You're comparing apples and oranges, Knockout is a lib for structuring your app while this is a small lib that doesn't do anything more than data binds.
This could be used with backbone or any other lib that doesn't have data binds.
But thats for us, we do development on a framework we've built thats based on Backbone's elements (but thats just a part) one of the attractive things about Knockout has been its data-binding. So we'll look at this to see if we can add it to our stack.
One thing we really like about Backbone is you can rip out the component parts (Models, Views, Events etc) and add them to your own stack/framework, this seems like an extension of that model, which works well for us. Not that knockout does "too much" we could likely switch to using knockout, but that would likely be a big change to the stack we use. This is something smaller that we can add to our existing code without worrying too much.
Well, they do have different goals.

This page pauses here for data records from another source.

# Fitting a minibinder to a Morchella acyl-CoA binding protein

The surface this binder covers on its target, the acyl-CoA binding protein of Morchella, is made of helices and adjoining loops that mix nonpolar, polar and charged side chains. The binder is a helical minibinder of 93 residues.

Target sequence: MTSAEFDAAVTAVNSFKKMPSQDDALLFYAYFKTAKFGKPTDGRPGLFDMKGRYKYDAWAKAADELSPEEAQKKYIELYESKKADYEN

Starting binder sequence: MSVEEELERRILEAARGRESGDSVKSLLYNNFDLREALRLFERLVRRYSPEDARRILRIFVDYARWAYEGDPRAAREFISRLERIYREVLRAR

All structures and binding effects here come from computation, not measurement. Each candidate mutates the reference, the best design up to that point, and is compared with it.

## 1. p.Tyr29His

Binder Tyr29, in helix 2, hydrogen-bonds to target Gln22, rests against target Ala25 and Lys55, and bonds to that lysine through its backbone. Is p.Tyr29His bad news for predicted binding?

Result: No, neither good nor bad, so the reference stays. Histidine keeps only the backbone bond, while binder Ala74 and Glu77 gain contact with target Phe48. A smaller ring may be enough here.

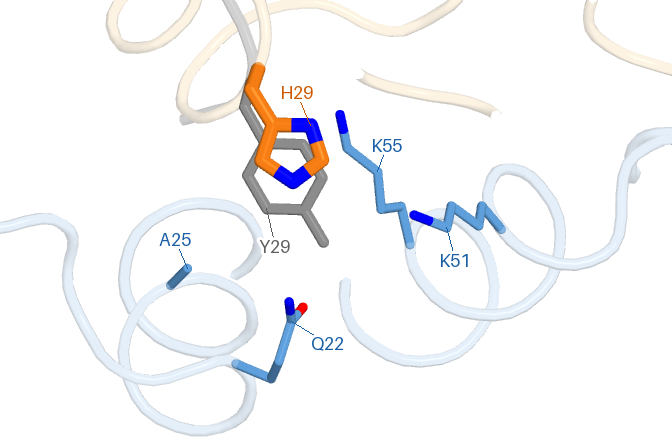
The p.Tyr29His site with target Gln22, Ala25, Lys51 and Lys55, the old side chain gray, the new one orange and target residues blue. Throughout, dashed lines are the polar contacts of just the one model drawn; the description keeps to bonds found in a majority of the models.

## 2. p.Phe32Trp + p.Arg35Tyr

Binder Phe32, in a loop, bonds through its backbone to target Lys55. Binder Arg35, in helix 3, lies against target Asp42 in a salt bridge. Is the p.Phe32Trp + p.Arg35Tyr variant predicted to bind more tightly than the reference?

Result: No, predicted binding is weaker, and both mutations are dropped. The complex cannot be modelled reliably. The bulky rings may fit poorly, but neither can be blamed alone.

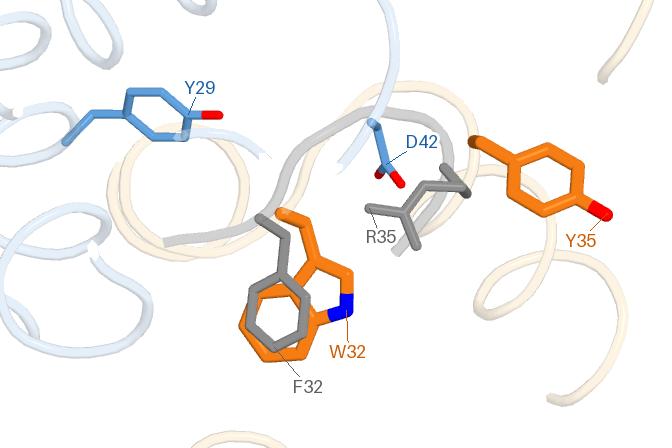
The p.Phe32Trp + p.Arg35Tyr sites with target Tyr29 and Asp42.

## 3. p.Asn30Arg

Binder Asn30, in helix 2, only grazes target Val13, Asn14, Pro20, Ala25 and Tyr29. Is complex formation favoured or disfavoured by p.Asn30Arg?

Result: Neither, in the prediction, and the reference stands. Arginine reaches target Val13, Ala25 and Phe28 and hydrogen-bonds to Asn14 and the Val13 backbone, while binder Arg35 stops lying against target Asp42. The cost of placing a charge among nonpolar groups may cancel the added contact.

Rivets wants to be a small plugin that works with any framework while knockout is also designed to bring structure to the party.
For me it's like comparing an engine with a car.
One big upside to knockout is that the lib is a little under 3KB minified while knockout is 40KB minified.
I prefer having smaller libraries that are really good at what they do.
What "structure" are we talking about with KO? I've been using it for a couple weeks just to do binding, and I haven't noticed it introducing any particular structure to my applications.
It is nothing like Backbone, which really seems to want you to write a "Backbone" app.